Le défunt Moudjahid Mohamed Biouche s’était remémoré la journée du 30 octobre, « passée à vérifier et à préparer les munitions », puis la journée du lendemain, 31 octobre, consacrée par les quelque 400 combattants présents au nettoyage des armes. Il avait également affirmé que seuls les chefs de groupes connaissaient la date fixée pour le déclenchement de la lutte armée, avant que « Si Mostefa n’apparaisse, en fin de journée, le 31 octobre, pour les en informer » et « parachever la distribution des armes ».

Selon des témoignages de nombreux autres moudjahidine aujourd’hui décédés, parmi lesquels Mohamed Djermoune, « les premiers groupes partis de Dechrat Ouled Moussa ont commencé par jurer, en présence de Ben Boulaïd, de Chihani Bachir, de Adel Adjoul, de Abbas Laghrour et de Mustapha Boucette, entre autres, de ne jamais baisser les armes, ni de battre en retraite jusqu’à ce l’Algérie recouvre son indépendance ».

 

 Un repère historique immuable et une symbolique éternelle

 

Pour le secrétaire de wilaya de l’Organisation nationale des Moudjahidine, Rahmani El Abed, Dechrat Ouled Moussa est un « repère historique immuable » et représente une « symbolique éternelle », non seulement dans la région des Aurès, mais également dans toute l’Algérie.

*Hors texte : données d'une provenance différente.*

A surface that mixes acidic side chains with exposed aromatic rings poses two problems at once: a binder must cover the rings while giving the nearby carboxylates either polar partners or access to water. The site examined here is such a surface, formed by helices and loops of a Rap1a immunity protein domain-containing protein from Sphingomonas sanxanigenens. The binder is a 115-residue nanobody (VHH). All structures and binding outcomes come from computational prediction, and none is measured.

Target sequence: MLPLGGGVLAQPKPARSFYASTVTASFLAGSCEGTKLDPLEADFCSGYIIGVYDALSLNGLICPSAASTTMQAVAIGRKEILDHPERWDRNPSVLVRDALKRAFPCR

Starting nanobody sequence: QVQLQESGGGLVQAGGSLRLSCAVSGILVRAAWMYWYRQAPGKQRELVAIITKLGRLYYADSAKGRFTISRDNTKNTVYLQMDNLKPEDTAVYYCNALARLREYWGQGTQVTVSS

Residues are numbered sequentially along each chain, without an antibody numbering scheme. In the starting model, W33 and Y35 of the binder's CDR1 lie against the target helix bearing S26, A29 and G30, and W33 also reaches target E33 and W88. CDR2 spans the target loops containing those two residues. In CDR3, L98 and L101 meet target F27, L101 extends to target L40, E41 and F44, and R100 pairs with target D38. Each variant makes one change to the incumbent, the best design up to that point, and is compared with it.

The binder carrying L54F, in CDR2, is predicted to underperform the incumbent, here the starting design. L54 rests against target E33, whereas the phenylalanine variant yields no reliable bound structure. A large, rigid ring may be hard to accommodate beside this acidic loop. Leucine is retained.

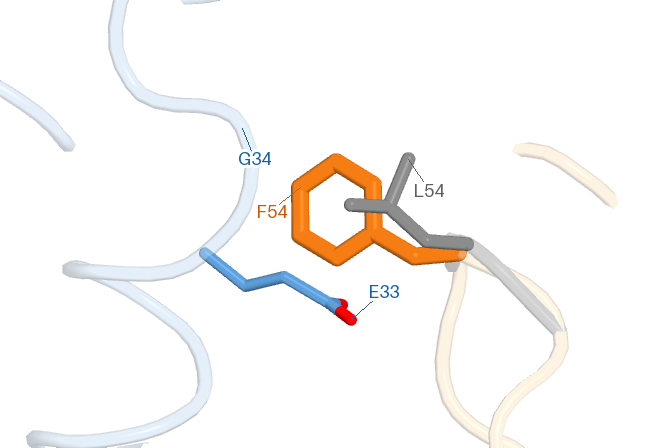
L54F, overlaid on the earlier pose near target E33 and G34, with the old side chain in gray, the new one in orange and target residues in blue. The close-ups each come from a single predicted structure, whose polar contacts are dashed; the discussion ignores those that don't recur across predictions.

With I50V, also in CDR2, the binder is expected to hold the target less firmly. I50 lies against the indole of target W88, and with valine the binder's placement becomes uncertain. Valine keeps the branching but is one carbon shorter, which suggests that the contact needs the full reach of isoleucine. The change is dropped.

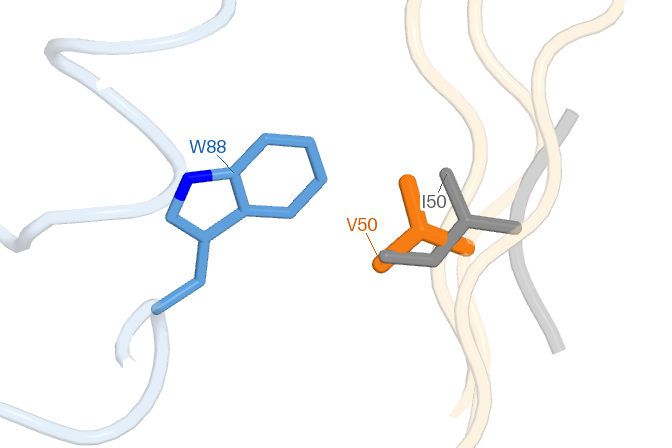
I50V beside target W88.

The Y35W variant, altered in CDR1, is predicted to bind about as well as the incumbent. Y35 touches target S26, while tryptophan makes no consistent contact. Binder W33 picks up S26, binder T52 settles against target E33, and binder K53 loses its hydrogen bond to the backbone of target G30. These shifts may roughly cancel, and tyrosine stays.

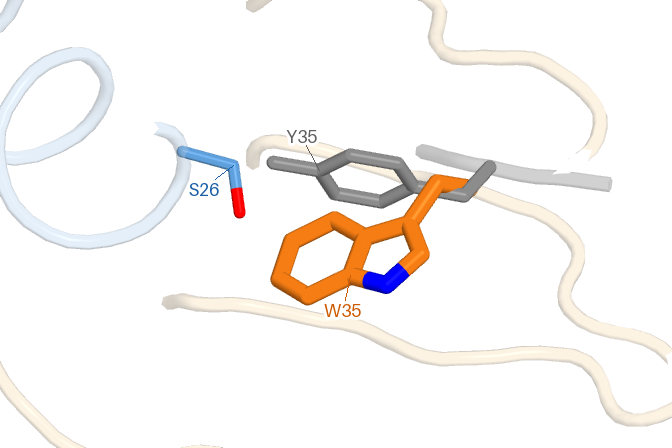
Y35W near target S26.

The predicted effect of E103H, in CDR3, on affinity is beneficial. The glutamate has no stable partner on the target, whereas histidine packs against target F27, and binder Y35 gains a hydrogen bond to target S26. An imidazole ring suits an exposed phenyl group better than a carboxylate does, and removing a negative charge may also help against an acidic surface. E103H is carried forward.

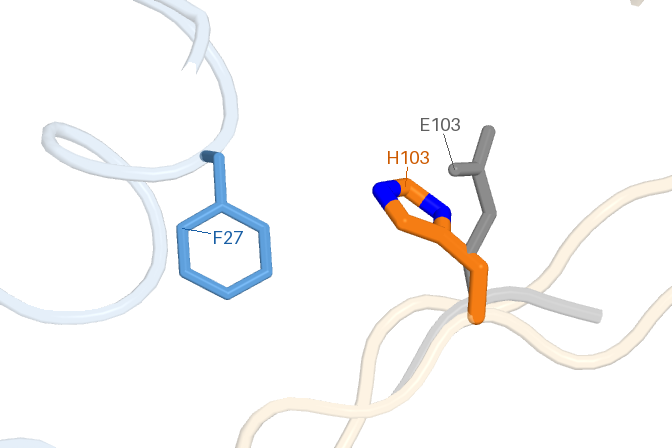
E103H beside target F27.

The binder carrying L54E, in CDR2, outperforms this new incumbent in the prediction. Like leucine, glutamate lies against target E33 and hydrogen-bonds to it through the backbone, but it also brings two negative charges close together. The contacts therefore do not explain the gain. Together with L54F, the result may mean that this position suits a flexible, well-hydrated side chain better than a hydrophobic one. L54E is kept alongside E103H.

C’est un « phare qui illuminera le chemin des générations qui se succéderont et qui leur rappellera les sacrifices du peuple algérien et tout ce que la génération de Novembre a réalisé pour le recouvrement de la souveraineté nationale », a-t-il souligné.

Le Dr Djamel Messerhi, spécialiste en Histoire à l’université Batna-1, estime, de son côté, que la génération de l’indépendance « devrait accorder une grande importance à ces monuments de la Mémoire et leur donner la place qu’ils méritent et les préserver en tant que pan essentiel de la mémoire nationale ».

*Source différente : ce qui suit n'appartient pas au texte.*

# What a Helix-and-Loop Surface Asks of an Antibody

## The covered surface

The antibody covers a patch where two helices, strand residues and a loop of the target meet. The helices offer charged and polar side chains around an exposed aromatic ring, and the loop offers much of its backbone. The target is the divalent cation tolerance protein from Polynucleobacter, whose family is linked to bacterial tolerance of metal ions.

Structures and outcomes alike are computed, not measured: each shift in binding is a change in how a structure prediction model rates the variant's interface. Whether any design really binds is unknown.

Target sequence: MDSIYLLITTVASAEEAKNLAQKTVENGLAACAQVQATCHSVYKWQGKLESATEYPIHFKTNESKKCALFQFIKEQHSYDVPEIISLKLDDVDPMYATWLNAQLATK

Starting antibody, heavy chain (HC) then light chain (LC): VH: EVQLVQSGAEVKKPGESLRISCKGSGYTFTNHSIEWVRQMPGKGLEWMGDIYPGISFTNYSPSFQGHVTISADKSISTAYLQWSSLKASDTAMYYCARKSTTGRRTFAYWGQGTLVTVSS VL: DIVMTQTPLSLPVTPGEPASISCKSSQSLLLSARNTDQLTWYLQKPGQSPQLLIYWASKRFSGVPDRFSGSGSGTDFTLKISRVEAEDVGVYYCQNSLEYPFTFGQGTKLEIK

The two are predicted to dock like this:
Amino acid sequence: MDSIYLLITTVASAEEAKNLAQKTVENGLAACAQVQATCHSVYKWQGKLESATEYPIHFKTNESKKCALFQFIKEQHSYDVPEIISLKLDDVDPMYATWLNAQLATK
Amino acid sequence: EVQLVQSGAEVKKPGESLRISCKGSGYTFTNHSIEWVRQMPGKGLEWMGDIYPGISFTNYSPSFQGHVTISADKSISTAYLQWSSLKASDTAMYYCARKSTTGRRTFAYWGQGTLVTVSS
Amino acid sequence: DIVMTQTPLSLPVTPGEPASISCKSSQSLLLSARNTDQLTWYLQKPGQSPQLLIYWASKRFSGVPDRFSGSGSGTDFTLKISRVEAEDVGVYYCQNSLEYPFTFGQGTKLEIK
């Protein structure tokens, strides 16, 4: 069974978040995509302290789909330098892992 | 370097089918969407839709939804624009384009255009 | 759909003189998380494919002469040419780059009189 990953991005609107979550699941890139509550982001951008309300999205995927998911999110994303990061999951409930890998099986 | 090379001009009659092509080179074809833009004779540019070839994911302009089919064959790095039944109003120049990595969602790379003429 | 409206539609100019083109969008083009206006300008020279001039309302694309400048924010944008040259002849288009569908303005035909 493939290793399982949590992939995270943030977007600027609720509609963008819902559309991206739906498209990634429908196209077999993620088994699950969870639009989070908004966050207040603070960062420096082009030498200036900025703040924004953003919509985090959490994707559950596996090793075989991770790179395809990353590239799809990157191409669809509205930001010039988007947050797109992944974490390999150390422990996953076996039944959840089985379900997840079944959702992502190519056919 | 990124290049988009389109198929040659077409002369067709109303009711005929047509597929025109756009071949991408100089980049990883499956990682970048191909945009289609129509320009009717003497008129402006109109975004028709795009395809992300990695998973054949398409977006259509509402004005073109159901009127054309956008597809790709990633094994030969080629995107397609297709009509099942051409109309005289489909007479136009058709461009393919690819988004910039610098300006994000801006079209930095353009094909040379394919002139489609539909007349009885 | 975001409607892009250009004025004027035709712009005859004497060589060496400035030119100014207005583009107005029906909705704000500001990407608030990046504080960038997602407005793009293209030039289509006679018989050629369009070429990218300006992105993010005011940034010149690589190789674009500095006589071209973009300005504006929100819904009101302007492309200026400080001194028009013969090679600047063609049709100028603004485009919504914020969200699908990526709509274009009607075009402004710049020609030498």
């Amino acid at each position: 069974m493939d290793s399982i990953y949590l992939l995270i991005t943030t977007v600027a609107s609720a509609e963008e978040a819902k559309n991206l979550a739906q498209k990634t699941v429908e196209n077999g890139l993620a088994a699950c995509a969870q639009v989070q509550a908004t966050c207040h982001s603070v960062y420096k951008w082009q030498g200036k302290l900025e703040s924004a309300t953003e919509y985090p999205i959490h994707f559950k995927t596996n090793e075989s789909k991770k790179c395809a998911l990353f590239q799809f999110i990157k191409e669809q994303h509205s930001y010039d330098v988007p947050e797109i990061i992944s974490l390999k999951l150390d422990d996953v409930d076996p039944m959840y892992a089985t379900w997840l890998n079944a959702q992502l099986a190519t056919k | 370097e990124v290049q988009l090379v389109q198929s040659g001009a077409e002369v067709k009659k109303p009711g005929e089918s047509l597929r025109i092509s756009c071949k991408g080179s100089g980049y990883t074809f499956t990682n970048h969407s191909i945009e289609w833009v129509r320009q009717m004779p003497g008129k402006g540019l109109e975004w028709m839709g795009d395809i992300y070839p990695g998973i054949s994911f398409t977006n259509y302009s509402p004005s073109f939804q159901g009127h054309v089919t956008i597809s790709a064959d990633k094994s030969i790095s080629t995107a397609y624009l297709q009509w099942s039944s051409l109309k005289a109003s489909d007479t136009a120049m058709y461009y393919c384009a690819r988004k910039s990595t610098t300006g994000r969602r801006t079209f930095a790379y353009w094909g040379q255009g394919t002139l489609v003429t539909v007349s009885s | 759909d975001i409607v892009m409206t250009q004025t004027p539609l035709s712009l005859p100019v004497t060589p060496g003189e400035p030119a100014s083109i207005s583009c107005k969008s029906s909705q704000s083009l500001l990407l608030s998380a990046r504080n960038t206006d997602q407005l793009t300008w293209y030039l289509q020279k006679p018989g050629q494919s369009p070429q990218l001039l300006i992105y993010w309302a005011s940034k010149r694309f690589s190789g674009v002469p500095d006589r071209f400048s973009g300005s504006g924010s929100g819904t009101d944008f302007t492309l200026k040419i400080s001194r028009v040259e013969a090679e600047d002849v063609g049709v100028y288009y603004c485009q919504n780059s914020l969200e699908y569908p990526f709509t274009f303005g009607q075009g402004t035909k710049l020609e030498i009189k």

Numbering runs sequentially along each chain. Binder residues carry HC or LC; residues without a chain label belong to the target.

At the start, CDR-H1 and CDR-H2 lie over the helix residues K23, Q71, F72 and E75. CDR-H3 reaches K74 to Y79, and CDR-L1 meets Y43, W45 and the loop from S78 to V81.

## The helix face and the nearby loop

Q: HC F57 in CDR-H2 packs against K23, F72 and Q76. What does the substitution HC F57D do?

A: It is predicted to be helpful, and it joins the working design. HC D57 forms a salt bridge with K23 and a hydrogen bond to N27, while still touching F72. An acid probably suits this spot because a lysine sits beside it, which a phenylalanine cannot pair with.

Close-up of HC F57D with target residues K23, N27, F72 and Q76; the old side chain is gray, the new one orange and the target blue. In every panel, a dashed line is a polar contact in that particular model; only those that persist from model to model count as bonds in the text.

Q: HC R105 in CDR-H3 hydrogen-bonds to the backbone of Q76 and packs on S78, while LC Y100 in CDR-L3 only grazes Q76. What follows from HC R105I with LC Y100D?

Le choix de Dechrat Ouled Moussa comme principal centre de stockage des armes « n’était pas fortuit, car il a répondu à des considérations stratégiques qui démontrent clairement le génie de ceux qui ont pensé la Révolution, dont le leader-symbole Mostefa Ben Boulaïd », a-t-il ajouté.

Le Dr Messerhi a également souligné que le site de Dechrat Ouled Moussa « surplombe la ville d’Arris où se trouvaient les locaux de la gendarmerie française et un cantonnement de l’armée coloniale, et permettait de surveiller facilement la route pouvant être empruntée par les forces ennemies ».

L’importance de Dechrat Ouled Moussa réside également, selon le même universitaire, dans sa facilité d’accès pour le groupe de bandits d’honneur de l’époque tels que Hocine Berrehaïl, Ahmed Kada et Grine Belkacem qui fréquentaient les villages voisins comme Chenaoura (T’kout), Foum Toub et Kimel et qui n’avaient pas hésité à répondre à l’appel de Ben Boulaïd.

Il a également évoqué la proximité de la Dechra avec les rives de l’Oued Labiod qui constituaient l’un des itinéraires des militants sur lesquels comptait Ben Boulaïd pour acheminer des armes depuis le sud, en particulier d’El Oued.

A la veille du 69ème anniversaire du déclenchement de la Révolution, Dechrat Ouled Moussa n’a rien perdu de son prestige, ni de son attractivité. 69 ans après la réunion cruciale, elle conserve encore ses constructions d’origine et ses habitations traditionnelles au cachet purement local. Son entrée est aujourd’hui agrémentée d’une imposante fresque murale portant les noms de plus de 1.000 martyrs des régions d’Arris, d’Ichemoul,de Tighanimine Ishmool, Tiganimin et Foum Toub.

Le monument historique, restauré et réhabilité au cours des dernières années, attire, tout au long de l’année, un grand nombre de visiteurs, dont des écoliers, des étudiants, des chercheurs, et même des touristes nationaux et étrangers.

Si le musée réalisé in situ exerce une force d’attraction jamais démentie, la maison des Benchaïba n’est pas en reste, de nombreuses personnes prenant plaisir à y déambuler comme s’ils suivaient les traces de Mostefa Ben Boulaïd et de ses compagnons de la première heure qui allumèrent l’étincelle de Novembre, et qui restent, aujourd’hui encore, un solide rempart contre l’oubli.